### Task brief
Return, from the data that follows, each line that holds the word "minibinder".

### Records for the task
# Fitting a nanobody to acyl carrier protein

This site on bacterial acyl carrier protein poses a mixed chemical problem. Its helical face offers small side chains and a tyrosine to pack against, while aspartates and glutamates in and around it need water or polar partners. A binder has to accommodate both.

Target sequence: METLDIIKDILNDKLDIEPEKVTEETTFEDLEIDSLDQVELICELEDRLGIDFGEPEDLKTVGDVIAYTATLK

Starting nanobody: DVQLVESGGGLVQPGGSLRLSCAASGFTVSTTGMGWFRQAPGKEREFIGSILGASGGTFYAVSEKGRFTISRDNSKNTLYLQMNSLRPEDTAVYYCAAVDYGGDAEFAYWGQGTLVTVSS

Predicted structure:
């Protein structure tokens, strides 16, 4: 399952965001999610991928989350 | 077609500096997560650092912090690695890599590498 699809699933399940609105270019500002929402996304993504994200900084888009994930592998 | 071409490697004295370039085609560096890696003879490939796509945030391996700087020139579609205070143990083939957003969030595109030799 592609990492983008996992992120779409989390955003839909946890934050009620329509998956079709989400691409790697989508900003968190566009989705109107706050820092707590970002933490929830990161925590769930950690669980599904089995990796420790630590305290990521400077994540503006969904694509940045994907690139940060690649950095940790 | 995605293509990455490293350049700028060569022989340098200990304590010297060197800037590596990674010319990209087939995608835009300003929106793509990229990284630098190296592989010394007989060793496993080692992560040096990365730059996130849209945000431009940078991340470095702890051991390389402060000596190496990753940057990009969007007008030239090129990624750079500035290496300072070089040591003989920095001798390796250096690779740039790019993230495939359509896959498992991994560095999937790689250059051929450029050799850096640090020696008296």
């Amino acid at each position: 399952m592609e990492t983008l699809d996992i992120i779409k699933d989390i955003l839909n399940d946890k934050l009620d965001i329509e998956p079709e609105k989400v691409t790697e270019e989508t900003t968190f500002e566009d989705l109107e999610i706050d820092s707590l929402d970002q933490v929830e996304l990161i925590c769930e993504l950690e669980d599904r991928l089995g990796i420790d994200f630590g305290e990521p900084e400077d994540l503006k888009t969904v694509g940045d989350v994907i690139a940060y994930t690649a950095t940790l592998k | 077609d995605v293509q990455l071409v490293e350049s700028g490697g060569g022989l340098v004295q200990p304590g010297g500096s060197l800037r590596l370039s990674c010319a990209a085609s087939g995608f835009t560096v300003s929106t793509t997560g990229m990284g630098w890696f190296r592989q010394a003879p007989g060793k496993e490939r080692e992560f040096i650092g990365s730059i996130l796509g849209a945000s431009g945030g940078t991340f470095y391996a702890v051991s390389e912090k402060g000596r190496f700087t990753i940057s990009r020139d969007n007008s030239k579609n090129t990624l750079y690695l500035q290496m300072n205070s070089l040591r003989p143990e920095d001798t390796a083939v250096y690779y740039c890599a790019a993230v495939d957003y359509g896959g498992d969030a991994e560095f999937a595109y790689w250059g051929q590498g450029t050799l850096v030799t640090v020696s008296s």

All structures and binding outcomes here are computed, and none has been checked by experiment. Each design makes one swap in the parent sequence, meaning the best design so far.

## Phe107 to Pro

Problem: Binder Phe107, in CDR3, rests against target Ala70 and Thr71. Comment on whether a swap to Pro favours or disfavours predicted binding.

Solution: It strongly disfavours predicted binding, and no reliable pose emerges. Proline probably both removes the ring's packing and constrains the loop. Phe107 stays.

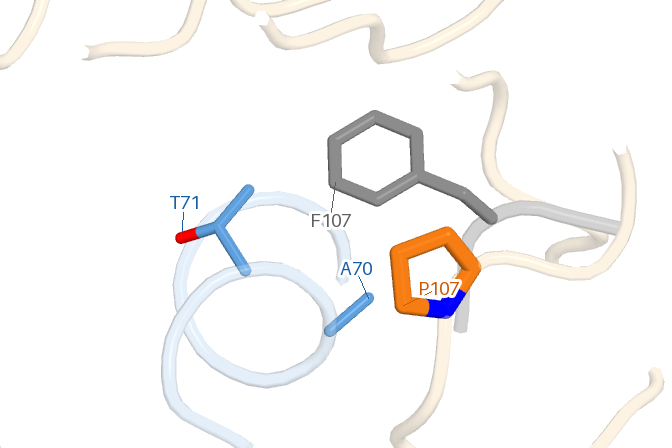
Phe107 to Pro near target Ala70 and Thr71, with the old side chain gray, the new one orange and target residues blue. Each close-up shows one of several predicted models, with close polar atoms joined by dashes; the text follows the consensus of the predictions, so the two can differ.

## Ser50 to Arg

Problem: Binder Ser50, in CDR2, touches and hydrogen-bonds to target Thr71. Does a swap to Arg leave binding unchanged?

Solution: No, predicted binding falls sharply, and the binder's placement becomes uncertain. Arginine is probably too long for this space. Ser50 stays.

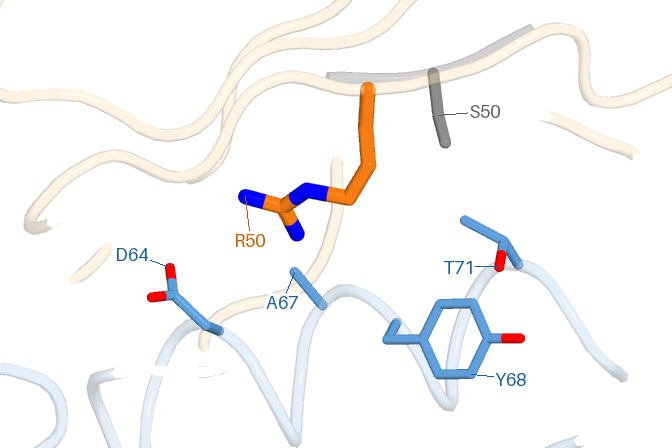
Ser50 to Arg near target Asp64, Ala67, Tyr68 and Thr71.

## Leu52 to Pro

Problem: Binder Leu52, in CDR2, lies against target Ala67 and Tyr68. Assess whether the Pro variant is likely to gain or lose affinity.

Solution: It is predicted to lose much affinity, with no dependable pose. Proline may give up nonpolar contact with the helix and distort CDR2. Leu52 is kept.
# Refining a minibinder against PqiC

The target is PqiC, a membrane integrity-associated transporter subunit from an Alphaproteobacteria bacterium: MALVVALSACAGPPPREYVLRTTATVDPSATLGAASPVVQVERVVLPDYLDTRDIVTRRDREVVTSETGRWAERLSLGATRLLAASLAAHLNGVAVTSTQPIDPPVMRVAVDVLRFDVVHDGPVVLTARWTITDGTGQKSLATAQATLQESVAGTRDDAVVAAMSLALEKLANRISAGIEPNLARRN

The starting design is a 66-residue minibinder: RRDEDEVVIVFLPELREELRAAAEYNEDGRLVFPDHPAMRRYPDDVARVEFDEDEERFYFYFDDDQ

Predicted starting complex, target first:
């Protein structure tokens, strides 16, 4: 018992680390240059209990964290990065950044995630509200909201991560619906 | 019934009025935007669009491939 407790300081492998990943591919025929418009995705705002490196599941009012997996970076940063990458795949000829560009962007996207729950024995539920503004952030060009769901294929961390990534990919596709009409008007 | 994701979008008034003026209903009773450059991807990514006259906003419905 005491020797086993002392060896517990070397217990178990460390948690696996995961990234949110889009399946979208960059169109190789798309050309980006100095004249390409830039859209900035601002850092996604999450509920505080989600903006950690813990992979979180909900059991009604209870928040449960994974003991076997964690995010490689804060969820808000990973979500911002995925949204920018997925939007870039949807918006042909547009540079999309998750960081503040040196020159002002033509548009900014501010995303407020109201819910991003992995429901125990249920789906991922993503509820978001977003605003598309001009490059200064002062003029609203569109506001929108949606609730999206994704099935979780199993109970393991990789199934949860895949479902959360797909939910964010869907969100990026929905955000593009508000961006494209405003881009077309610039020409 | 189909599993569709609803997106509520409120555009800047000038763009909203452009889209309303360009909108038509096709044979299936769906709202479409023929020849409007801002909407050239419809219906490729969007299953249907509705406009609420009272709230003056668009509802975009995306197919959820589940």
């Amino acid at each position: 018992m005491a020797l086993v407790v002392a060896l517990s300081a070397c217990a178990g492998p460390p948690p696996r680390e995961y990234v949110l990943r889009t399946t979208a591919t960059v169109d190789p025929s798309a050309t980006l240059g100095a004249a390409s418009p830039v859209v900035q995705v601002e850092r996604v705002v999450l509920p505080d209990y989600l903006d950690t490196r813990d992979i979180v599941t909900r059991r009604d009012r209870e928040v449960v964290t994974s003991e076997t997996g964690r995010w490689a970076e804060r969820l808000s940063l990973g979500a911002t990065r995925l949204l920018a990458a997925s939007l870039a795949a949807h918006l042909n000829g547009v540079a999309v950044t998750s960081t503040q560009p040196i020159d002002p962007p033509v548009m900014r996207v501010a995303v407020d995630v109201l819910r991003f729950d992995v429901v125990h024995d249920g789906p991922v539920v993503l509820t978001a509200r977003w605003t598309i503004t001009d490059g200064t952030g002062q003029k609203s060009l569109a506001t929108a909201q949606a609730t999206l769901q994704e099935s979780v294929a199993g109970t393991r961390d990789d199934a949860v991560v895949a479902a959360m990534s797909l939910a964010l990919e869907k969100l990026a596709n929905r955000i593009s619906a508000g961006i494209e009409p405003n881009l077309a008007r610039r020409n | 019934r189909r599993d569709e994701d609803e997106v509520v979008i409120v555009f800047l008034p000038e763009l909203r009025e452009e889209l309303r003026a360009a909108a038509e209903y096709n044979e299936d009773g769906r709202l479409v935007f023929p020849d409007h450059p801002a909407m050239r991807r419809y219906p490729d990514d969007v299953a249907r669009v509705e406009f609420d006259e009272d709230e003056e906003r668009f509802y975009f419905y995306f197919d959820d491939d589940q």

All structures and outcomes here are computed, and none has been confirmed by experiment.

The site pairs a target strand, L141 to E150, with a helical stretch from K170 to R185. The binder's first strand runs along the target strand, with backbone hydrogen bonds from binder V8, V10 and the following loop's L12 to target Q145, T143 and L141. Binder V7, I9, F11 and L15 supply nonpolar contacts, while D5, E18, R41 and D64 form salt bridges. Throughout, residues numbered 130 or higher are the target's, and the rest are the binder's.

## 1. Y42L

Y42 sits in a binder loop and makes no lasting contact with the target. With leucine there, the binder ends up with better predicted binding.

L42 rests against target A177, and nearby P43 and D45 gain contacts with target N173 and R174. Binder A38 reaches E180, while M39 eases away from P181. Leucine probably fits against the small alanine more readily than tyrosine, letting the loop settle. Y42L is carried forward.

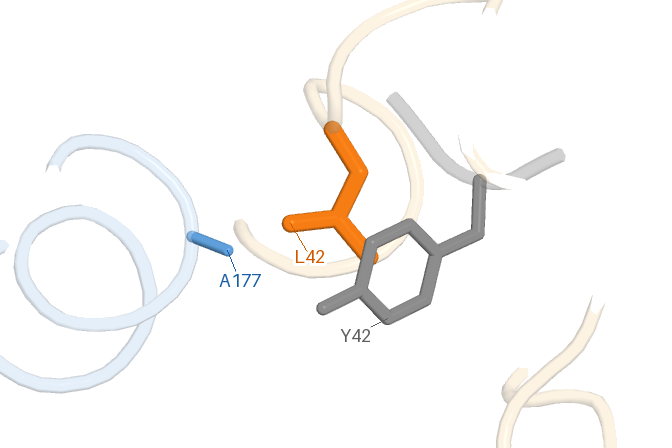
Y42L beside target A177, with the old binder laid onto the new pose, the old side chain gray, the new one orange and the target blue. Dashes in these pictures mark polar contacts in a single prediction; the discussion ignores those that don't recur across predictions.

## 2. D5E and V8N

### Final answer
# Refining a minibinder against PqiC
The starting design is a 66-residue minibinder: RRDEDEVVIVFLPELREELRAAAEYNEDGRLVFPDHPAMRRYPDDVARVEFDEDEERFYFYFDDDQ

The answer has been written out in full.